● Data shown
╭──
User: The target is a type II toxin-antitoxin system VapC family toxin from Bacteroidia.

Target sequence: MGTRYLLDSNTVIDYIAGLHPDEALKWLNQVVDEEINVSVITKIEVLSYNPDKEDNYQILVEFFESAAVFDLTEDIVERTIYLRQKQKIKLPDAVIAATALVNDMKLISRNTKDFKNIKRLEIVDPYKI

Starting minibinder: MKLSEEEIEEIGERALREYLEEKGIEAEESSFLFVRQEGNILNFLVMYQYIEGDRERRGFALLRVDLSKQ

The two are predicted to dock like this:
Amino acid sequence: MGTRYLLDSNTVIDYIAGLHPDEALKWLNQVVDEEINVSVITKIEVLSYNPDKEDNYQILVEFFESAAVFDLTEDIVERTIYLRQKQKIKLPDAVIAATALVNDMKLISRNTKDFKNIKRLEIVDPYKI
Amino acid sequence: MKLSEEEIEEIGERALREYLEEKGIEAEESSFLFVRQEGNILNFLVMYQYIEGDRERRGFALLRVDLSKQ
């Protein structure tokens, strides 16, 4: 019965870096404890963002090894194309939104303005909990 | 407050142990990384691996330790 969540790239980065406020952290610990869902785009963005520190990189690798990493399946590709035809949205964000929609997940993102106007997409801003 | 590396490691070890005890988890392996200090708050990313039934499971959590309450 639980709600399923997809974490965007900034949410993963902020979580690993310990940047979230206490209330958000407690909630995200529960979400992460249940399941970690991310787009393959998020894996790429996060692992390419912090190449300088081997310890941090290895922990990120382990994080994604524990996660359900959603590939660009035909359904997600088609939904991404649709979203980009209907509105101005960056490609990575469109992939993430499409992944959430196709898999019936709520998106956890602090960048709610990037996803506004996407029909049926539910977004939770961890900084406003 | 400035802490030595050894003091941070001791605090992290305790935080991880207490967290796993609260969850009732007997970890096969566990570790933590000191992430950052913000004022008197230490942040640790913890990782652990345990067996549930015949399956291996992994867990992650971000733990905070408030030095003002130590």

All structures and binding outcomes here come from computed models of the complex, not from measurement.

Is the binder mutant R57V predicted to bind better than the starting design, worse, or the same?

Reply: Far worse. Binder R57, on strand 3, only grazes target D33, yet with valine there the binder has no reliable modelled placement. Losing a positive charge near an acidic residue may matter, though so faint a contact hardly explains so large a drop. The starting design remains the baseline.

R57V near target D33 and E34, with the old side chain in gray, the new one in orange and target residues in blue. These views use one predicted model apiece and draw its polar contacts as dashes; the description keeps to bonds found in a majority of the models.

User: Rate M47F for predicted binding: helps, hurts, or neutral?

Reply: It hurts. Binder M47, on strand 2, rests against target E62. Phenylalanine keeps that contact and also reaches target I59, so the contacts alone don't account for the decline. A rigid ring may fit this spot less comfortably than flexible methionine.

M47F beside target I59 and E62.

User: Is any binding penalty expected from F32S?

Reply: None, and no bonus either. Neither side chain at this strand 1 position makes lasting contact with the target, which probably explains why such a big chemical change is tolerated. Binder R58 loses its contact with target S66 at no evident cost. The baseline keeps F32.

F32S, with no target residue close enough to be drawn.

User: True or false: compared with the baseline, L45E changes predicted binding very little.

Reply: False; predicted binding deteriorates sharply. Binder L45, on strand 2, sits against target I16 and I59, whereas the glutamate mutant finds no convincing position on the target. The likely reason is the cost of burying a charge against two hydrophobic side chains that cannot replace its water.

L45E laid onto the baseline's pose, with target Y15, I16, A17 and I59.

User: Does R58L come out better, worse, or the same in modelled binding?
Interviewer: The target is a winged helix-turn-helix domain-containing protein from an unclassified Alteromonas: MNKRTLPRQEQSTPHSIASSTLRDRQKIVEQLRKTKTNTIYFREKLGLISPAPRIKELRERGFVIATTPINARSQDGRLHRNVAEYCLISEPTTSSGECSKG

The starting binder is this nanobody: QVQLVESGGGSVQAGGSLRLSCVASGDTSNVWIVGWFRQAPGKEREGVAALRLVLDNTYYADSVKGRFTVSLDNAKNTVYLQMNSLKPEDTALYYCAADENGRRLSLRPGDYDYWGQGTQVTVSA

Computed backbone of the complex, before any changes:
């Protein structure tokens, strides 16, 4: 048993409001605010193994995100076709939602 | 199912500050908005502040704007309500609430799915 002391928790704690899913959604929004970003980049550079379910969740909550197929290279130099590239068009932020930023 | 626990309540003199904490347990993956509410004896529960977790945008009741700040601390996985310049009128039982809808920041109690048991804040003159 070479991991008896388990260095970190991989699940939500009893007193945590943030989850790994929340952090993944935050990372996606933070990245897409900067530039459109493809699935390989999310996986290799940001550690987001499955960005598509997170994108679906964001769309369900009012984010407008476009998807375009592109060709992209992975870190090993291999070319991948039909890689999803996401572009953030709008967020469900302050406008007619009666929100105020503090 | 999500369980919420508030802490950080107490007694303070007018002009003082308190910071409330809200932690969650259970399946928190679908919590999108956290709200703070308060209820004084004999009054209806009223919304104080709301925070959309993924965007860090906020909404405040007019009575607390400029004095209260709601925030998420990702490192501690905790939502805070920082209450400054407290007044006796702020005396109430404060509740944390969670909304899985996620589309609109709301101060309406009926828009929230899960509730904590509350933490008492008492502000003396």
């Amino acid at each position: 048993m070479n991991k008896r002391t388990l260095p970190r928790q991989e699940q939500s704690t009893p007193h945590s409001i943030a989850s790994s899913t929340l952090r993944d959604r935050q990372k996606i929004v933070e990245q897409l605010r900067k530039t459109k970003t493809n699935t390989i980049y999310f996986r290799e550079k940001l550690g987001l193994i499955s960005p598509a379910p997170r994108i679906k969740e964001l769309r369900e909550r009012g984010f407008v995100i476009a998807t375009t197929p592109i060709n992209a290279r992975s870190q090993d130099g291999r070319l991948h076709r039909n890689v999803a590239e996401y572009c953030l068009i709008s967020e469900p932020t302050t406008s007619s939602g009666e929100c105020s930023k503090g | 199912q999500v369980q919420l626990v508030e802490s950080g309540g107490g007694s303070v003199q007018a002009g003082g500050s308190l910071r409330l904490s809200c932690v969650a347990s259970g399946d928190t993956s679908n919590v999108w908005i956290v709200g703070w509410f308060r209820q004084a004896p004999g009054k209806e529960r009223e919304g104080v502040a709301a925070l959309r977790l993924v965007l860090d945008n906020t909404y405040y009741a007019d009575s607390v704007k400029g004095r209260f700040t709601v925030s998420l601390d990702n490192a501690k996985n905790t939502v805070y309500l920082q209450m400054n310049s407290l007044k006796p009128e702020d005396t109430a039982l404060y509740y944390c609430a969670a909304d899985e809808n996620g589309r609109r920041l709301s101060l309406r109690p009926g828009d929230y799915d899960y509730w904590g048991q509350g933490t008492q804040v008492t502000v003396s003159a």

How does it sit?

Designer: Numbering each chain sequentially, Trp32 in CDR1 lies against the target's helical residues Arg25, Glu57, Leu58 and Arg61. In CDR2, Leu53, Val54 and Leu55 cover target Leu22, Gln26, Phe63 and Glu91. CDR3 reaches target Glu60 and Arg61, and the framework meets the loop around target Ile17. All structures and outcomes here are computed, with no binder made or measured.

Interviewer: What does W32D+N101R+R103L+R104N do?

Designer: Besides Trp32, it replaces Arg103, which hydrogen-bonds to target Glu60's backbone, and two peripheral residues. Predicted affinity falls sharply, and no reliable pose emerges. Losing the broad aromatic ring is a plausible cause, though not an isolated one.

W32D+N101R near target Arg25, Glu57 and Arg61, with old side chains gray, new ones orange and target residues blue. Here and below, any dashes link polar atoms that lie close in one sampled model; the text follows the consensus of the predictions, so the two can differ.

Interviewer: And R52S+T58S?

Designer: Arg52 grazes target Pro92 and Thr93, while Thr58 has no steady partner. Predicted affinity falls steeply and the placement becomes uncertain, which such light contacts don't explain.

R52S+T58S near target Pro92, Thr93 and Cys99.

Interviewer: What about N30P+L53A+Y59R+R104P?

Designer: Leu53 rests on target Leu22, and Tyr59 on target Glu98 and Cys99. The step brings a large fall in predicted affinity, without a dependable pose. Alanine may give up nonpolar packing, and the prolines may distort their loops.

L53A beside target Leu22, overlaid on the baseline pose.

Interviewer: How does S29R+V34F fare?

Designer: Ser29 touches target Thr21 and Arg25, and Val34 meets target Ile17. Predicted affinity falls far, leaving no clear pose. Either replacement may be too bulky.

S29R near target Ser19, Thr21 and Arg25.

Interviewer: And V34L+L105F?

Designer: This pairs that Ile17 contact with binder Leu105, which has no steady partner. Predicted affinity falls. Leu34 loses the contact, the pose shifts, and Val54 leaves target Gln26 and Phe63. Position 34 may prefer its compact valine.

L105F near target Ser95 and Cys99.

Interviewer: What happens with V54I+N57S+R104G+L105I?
╰──
● Task brief
Please return the lines above that run from the line containing "User: Does R58L" to the line containing "Computed backbone of", inclusive, exactly and with no other lines.

● Problem solution
User: Does R58L come out better, worse, or the same in modelled binding?
Interviewer: The target is a winged helix-turn-helix domain-containing protein from an unclassified Alteromonas: MNKRTLPRQEQSTPHSIASSTLRDRQKIVEQLRKTKTNTIYFREKLGLISPAPRIKELRERGFVIATTPINARSQDGRLHRNVAEYCLISEPTTSSGECSKG

The starting binder is this nanobody: QVQLVESGGGSVQAGGSLRLSCVASGDTSNVWIVGWFRQAPGKEREGVAALRLVLDNTYYADSVKGRFTVSLDNAKNTVYLQMNSLKPEDTALYYCAADENGRRLSLRPGDYDYWGQGTQVTVSA

Computed backbone of the complex, before any changes:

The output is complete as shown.